55 Restaurant Marketing Tips To Win Your Market
Discover the best restaurant marketing tips and learn how you can harness onlin...
Building a great online presence is essential to the success of your restaurant. A well-designed restaurant website is the cornerstone of this online presence and can serve to both attract new customers and build loyalty in existing customers. That’s the holy grail of restaurant marketing. But how do you create an inspiring restaurant website? What should you include and what should you leave out?
There are so many options for website creation these days that it can seem like an overwhelming, difficult, and time-consuming task. But you don’t have to reinvent the wheel.
Instead, why not get inspiration from businesses that are already doing it right? We’ve put together a list of restaurant websites, and the specific features they do well, so that you can generate ideas for your own online presence.
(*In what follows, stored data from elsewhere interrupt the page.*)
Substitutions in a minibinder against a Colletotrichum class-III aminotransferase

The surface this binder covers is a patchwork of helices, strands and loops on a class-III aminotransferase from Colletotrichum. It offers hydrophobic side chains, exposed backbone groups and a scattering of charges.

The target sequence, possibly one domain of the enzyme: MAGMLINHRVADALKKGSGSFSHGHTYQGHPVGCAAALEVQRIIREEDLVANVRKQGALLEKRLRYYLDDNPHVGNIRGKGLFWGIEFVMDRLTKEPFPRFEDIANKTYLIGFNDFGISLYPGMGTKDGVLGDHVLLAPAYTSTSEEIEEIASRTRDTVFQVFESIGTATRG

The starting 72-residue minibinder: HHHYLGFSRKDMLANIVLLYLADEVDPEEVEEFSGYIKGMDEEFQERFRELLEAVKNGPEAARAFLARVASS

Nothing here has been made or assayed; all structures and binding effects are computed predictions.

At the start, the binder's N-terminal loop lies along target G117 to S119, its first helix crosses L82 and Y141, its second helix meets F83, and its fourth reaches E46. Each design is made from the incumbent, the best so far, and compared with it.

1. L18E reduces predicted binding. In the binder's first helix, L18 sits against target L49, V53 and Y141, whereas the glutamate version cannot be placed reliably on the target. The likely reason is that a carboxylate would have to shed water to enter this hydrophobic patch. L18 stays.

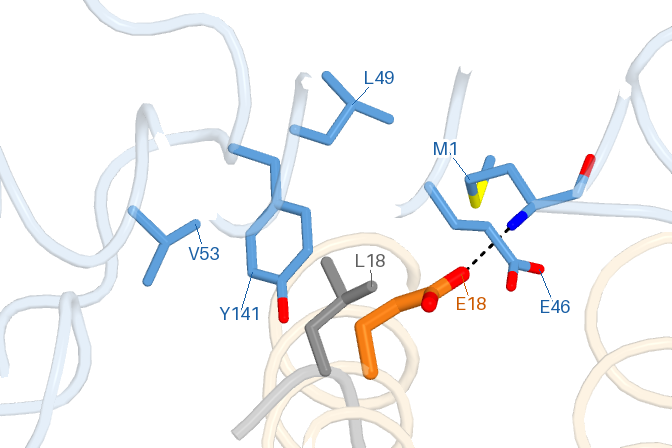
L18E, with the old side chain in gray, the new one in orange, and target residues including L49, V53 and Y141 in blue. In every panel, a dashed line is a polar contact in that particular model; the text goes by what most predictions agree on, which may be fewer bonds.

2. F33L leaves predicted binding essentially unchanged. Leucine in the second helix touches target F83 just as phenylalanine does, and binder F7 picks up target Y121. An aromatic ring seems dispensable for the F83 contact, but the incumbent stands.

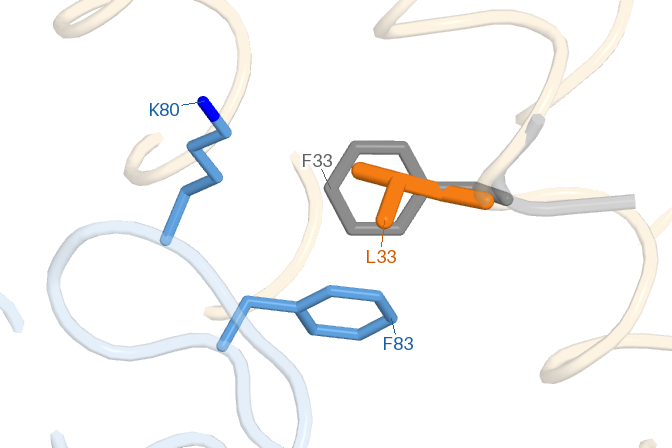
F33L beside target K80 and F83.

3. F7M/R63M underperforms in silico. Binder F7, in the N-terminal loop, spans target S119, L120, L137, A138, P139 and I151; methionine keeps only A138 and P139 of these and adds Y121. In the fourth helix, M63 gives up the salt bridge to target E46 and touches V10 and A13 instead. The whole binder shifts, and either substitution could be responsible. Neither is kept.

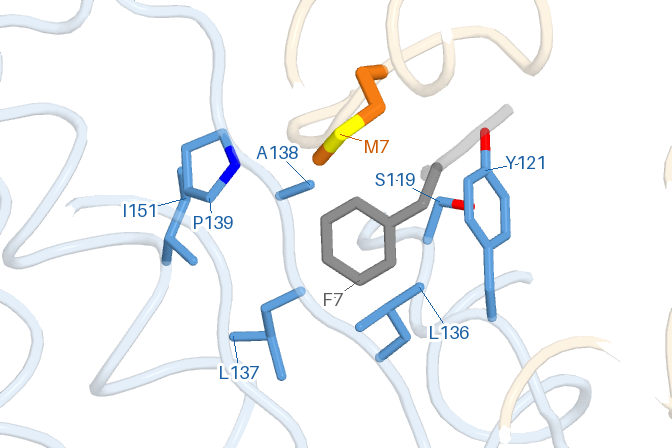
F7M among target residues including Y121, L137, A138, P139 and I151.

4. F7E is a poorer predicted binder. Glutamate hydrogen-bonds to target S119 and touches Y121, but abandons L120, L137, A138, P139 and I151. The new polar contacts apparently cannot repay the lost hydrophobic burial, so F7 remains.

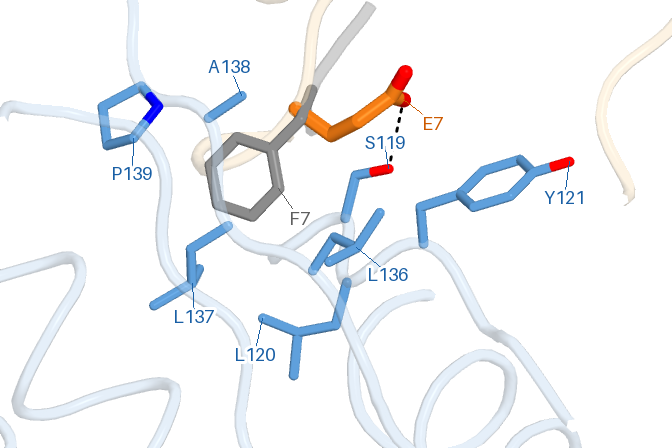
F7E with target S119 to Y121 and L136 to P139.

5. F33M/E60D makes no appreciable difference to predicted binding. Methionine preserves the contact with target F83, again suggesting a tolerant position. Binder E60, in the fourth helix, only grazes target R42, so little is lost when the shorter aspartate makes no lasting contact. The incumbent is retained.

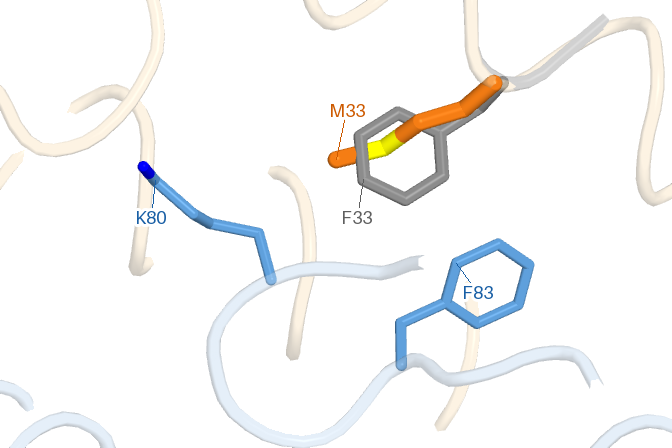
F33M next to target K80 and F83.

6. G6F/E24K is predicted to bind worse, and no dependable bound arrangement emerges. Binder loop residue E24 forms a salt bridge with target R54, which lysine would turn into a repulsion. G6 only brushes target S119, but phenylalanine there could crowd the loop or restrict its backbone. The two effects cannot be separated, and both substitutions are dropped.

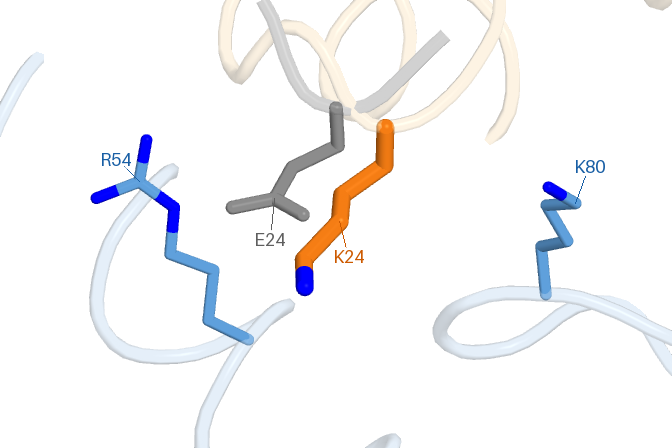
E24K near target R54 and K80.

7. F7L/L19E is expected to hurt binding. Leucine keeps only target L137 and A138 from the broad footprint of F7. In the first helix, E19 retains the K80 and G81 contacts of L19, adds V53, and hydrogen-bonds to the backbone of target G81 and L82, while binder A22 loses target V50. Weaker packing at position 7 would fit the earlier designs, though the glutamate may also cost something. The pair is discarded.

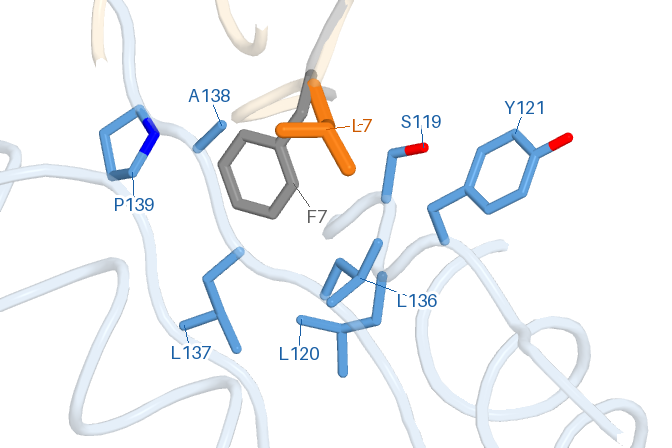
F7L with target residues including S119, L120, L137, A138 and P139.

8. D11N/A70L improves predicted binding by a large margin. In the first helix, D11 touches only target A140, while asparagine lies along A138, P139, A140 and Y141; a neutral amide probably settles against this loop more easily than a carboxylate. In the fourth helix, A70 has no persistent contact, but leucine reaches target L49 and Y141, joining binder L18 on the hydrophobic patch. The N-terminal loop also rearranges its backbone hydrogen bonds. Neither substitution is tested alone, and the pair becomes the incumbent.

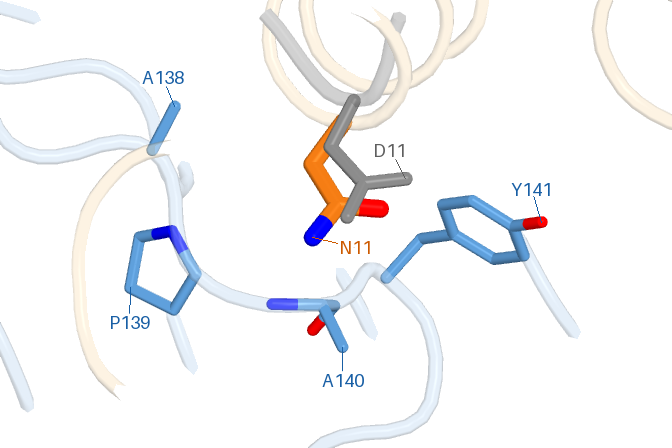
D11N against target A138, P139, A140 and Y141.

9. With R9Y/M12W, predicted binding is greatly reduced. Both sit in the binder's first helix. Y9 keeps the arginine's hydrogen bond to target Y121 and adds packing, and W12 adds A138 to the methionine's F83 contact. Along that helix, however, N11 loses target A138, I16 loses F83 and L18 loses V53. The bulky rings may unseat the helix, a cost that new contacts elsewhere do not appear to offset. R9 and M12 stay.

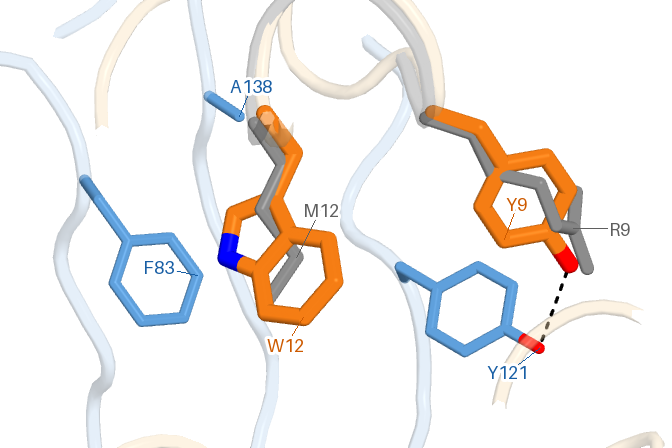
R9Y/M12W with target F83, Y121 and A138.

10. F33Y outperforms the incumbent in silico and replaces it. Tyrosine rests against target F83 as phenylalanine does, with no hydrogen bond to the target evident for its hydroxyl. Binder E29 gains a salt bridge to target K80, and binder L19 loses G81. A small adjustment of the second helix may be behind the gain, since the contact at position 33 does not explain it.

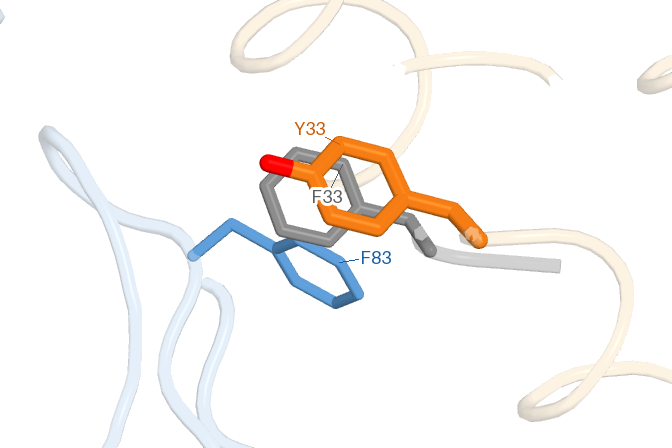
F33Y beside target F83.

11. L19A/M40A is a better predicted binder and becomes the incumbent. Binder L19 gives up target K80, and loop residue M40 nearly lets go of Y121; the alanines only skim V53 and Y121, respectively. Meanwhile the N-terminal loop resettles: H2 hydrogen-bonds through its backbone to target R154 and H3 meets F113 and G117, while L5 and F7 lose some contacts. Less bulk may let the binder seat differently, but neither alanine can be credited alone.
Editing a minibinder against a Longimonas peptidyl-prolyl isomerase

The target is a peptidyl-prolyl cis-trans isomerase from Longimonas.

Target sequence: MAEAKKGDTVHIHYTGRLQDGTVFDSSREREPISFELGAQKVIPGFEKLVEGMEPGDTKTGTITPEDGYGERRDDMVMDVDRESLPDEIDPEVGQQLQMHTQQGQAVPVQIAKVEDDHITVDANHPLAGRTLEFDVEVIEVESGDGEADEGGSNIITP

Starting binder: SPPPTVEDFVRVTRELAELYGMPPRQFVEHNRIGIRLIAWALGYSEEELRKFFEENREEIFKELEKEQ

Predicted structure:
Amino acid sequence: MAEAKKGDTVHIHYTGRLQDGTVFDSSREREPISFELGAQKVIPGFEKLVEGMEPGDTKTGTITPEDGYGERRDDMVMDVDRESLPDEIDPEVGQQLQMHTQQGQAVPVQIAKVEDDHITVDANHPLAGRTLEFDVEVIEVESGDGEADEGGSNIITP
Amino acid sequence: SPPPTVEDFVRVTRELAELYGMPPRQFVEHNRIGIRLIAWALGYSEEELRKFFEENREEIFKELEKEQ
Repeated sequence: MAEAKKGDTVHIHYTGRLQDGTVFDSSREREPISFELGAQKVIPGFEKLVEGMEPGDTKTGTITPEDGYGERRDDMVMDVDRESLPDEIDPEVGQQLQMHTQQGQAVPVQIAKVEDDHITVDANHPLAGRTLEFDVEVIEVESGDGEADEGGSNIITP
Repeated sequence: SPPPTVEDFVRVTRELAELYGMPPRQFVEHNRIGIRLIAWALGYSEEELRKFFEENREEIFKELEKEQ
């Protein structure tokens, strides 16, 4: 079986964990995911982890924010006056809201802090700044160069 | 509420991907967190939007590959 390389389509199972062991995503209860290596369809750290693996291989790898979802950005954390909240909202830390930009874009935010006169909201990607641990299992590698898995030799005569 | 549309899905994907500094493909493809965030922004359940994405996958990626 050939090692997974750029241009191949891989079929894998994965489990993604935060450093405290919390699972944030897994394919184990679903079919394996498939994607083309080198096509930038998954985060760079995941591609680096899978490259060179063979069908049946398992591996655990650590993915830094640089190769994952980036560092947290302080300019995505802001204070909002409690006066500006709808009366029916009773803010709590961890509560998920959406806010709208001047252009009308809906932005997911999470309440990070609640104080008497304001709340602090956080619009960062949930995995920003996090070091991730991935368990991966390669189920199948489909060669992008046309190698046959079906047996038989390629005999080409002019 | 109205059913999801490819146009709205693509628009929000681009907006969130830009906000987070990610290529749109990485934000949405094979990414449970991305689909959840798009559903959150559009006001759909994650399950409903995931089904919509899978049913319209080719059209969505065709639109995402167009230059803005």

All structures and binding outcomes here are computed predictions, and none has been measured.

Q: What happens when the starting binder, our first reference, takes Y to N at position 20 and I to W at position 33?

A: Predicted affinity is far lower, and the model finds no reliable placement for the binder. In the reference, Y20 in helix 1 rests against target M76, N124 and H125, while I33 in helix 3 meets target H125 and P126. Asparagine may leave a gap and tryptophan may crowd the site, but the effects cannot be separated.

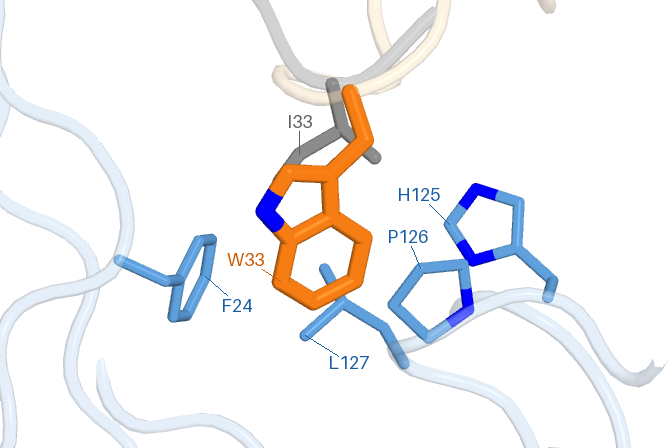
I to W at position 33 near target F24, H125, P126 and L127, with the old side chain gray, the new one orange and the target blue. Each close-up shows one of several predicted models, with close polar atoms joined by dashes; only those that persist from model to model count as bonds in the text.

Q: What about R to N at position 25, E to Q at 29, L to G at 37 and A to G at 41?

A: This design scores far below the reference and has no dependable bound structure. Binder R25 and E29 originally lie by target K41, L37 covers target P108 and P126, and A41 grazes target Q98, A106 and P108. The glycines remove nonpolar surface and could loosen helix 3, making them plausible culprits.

Transfer Pizzeria Cafe’s simple yet effective website packs all the necessary information onto a single page…all without looking cluttered or feeling crowded. It also does a great job making sure you can find their location.
The addition of an on-page Google map means even visitors to the city will be able to sample Transfer’s tasty menu.
The Baan Thai restaurant in Fort Wayne, Indiana makes great use of high-resolution pictures to draw in website visitors. Color abounds wherever you look and the vivid representations of the Thai region make you feel like you’re already there.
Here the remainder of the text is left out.